#### [Source records]
———
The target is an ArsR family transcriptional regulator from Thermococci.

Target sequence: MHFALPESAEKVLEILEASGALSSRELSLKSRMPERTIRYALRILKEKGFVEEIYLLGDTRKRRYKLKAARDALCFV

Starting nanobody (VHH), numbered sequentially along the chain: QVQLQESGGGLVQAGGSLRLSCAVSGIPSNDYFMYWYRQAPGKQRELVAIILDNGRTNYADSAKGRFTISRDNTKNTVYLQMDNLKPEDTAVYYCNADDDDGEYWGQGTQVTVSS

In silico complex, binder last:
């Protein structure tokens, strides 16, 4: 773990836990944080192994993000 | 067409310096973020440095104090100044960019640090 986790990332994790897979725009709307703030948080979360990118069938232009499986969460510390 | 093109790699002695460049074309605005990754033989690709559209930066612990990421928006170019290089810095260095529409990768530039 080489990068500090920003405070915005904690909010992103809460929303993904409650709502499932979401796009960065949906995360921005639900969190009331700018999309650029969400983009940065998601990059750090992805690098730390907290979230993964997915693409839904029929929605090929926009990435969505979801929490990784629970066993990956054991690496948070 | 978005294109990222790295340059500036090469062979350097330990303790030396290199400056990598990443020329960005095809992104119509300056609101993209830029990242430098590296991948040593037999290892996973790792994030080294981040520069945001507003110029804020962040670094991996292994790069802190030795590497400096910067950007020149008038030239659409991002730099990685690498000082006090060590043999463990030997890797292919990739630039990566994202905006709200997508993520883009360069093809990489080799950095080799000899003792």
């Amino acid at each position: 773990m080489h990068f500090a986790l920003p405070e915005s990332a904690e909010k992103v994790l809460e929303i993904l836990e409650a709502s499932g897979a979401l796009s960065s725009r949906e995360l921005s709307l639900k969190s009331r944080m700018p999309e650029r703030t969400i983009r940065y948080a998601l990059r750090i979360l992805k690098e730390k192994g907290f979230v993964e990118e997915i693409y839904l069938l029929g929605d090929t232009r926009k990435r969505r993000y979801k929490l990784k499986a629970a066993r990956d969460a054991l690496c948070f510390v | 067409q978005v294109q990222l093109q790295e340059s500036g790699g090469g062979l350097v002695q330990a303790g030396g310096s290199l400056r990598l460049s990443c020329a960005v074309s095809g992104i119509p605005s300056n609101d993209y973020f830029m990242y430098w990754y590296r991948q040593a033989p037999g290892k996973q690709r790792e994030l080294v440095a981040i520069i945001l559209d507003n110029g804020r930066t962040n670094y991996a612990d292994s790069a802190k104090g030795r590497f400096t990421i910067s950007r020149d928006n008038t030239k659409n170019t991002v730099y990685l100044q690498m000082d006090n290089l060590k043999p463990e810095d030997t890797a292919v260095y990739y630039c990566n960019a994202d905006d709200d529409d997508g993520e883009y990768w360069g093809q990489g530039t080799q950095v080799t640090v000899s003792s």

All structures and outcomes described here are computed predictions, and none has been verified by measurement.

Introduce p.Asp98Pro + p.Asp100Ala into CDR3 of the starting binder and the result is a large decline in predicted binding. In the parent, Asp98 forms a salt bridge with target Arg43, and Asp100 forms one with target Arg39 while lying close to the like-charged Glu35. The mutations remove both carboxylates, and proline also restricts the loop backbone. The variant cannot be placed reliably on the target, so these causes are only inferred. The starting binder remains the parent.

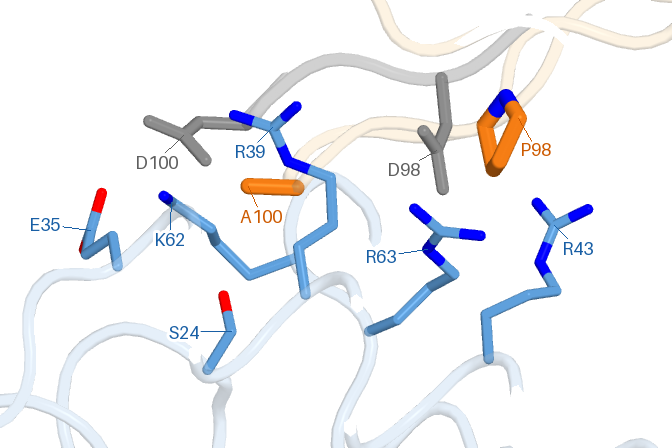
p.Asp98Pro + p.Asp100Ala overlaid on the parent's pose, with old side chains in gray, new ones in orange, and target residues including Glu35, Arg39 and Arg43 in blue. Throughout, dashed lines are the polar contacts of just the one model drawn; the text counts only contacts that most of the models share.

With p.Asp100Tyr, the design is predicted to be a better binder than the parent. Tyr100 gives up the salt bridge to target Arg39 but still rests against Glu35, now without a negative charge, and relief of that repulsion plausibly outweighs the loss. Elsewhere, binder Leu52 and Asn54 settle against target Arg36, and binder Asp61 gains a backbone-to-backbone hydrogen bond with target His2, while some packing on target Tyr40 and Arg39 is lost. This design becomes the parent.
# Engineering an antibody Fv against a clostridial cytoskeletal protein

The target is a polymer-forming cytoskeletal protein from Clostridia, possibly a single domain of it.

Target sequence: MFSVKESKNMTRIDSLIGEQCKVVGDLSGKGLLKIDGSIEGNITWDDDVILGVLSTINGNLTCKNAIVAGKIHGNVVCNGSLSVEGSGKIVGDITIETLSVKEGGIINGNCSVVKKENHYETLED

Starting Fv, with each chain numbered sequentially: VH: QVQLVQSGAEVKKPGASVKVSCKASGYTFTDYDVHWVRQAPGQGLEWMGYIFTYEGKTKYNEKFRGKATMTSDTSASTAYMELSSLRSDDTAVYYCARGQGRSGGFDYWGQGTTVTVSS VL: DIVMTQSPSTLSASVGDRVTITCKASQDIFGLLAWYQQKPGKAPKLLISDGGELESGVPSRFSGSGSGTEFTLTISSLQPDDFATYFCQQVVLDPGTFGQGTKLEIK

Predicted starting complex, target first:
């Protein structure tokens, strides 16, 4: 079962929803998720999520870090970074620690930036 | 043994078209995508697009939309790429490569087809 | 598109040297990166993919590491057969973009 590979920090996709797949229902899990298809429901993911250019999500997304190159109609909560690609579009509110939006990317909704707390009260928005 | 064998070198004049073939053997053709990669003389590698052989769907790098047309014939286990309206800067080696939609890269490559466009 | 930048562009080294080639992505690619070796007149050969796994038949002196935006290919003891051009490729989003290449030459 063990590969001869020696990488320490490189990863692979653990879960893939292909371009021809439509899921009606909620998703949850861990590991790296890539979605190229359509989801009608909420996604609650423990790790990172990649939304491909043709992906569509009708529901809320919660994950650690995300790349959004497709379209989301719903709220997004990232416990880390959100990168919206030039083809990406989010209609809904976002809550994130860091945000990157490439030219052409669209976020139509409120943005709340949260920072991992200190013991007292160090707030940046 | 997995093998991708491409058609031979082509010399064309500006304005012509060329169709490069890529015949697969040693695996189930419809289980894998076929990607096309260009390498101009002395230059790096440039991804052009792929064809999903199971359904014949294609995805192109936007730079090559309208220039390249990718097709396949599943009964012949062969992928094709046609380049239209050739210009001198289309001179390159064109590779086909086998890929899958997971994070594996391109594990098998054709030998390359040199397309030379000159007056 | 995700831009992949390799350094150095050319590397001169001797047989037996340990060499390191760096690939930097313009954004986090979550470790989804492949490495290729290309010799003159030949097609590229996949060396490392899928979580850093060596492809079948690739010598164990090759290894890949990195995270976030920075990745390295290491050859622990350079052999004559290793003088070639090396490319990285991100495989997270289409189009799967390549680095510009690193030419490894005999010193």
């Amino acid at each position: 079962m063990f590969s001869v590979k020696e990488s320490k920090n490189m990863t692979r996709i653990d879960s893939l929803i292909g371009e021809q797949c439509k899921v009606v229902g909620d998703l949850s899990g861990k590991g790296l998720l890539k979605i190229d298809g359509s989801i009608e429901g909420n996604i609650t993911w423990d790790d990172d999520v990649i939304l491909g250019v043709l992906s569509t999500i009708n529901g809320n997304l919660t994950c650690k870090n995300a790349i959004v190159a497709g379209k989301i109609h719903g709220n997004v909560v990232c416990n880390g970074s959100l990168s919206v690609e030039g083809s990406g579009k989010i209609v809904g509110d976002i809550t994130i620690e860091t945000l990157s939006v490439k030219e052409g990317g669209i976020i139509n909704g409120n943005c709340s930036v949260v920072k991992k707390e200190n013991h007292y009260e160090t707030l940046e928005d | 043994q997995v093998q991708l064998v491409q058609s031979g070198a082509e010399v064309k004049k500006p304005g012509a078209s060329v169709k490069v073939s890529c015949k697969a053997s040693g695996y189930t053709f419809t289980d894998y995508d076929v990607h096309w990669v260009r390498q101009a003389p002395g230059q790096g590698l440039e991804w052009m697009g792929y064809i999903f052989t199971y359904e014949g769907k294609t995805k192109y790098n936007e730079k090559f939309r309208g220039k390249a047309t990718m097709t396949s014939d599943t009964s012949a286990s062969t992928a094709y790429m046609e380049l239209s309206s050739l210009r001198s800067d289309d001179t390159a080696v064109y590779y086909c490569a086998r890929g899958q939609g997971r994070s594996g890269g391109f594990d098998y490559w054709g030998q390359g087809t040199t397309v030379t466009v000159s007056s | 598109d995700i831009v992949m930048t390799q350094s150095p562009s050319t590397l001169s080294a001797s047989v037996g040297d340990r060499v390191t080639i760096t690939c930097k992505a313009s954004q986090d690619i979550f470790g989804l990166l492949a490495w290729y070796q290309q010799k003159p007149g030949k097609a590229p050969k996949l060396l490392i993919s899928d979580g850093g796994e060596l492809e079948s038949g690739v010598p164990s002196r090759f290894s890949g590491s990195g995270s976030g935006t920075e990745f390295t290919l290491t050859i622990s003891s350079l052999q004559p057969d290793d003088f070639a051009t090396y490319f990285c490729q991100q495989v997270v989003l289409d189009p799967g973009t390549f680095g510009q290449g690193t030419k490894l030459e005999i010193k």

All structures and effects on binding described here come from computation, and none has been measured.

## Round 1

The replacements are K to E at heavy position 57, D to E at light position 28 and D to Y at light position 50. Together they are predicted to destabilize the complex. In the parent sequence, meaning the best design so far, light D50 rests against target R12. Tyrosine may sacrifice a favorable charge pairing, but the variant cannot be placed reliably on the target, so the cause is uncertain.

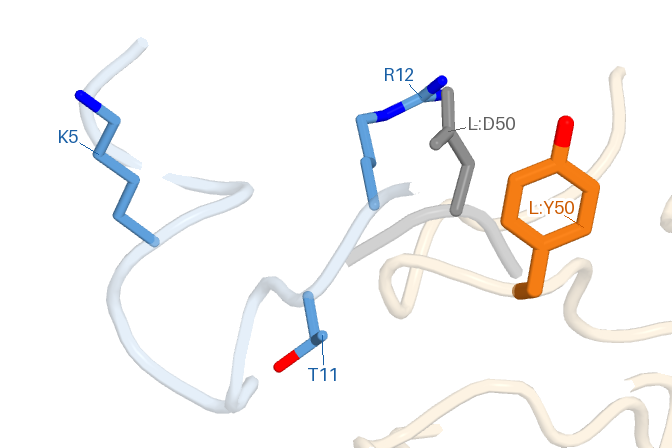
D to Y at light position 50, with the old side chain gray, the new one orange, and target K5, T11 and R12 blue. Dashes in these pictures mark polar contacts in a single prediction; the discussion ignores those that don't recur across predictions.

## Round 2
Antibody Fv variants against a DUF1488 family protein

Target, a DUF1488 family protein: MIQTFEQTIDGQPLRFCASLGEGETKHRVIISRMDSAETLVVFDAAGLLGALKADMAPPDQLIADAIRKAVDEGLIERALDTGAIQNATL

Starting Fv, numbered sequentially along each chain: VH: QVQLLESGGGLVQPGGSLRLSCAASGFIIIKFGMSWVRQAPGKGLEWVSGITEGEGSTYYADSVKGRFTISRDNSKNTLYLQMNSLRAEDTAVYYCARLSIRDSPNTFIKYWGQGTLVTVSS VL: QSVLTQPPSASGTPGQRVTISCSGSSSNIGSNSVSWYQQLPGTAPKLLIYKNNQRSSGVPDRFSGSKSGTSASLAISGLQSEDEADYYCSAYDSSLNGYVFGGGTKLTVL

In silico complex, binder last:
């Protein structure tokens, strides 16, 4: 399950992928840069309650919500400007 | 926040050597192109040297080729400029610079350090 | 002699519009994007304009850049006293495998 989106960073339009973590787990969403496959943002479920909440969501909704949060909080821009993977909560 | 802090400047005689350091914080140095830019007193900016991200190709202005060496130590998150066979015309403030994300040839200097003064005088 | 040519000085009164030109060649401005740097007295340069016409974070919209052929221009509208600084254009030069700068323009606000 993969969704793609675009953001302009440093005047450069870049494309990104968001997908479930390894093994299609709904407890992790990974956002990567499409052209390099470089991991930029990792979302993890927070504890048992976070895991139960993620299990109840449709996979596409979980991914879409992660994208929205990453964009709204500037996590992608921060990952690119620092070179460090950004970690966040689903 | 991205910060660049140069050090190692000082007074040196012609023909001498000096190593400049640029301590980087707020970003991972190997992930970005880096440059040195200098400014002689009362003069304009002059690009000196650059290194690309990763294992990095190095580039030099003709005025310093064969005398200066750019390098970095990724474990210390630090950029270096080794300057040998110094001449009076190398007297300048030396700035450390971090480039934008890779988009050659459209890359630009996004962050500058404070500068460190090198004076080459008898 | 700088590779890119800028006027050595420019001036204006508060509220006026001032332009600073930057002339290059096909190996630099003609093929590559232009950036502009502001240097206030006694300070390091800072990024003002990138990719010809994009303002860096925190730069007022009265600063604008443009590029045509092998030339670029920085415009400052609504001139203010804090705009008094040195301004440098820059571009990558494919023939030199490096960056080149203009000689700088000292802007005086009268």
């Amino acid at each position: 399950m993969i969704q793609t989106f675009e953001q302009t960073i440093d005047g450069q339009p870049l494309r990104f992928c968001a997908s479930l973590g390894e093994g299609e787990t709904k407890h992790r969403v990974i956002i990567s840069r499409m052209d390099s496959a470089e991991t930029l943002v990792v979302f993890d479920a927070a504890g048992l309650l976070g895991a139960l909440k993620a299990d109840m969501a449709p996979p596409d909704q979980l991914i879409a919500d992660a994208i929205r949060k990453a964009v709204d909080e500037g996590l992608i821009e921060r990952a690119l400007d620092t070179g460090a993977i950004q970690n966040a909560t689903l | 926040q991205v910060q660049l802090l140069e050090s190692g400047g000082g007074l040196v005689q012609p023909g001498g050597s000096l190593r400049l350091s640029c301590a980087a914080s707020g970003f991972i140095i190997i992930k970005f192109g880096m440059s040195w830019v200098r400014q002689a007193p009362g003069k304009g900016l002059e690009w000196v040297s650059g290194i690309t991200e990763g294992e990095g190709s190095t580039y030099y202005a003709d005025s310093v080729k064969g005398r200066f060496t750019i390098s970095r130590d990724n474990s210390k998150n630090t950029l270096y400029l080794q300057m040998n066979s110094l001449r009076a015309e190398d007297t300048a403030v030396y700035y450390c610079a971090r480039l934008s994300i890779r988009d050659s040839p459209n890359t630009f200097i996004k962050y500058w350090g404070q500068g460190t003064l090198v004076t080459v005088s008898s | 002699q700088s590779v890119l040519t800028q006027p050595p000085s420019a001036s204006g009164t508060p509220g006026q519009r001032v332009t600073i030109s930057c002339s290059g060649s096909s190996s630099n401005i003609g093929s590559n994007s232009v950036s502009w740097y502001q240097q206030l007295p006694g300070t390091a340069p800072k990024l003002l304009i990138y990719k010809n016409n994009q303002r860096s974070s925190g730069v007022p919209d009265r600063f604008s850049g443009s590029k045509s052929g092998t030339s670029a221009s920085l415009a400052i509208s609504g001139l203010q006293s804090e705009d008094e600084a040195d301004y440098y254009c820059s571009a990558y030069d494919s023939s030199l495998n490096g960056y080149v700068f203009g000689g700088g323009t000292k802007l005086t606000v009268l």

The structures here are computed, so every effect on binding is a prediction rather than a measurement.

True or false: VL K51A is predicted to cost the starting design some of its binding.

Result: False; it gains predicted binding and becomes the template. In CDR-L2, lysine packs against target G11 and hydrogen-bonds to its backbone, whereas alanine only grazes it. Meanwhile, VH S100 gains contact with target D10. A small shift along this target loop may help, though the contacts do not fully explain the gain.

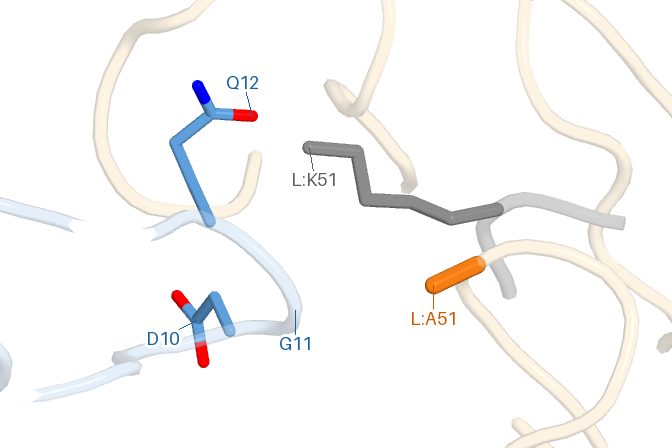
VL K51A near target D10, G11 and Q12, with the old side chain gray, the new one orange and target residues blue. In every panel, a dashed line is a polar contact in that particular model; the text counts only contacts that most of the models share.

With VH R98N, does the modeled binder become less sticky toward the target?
———
#### [EXERCISE REQUIREMENTS]
Identify how many lines in the entries above contain the word "predictions" and provide only that figure.

#### [ANSWER SECTION]
2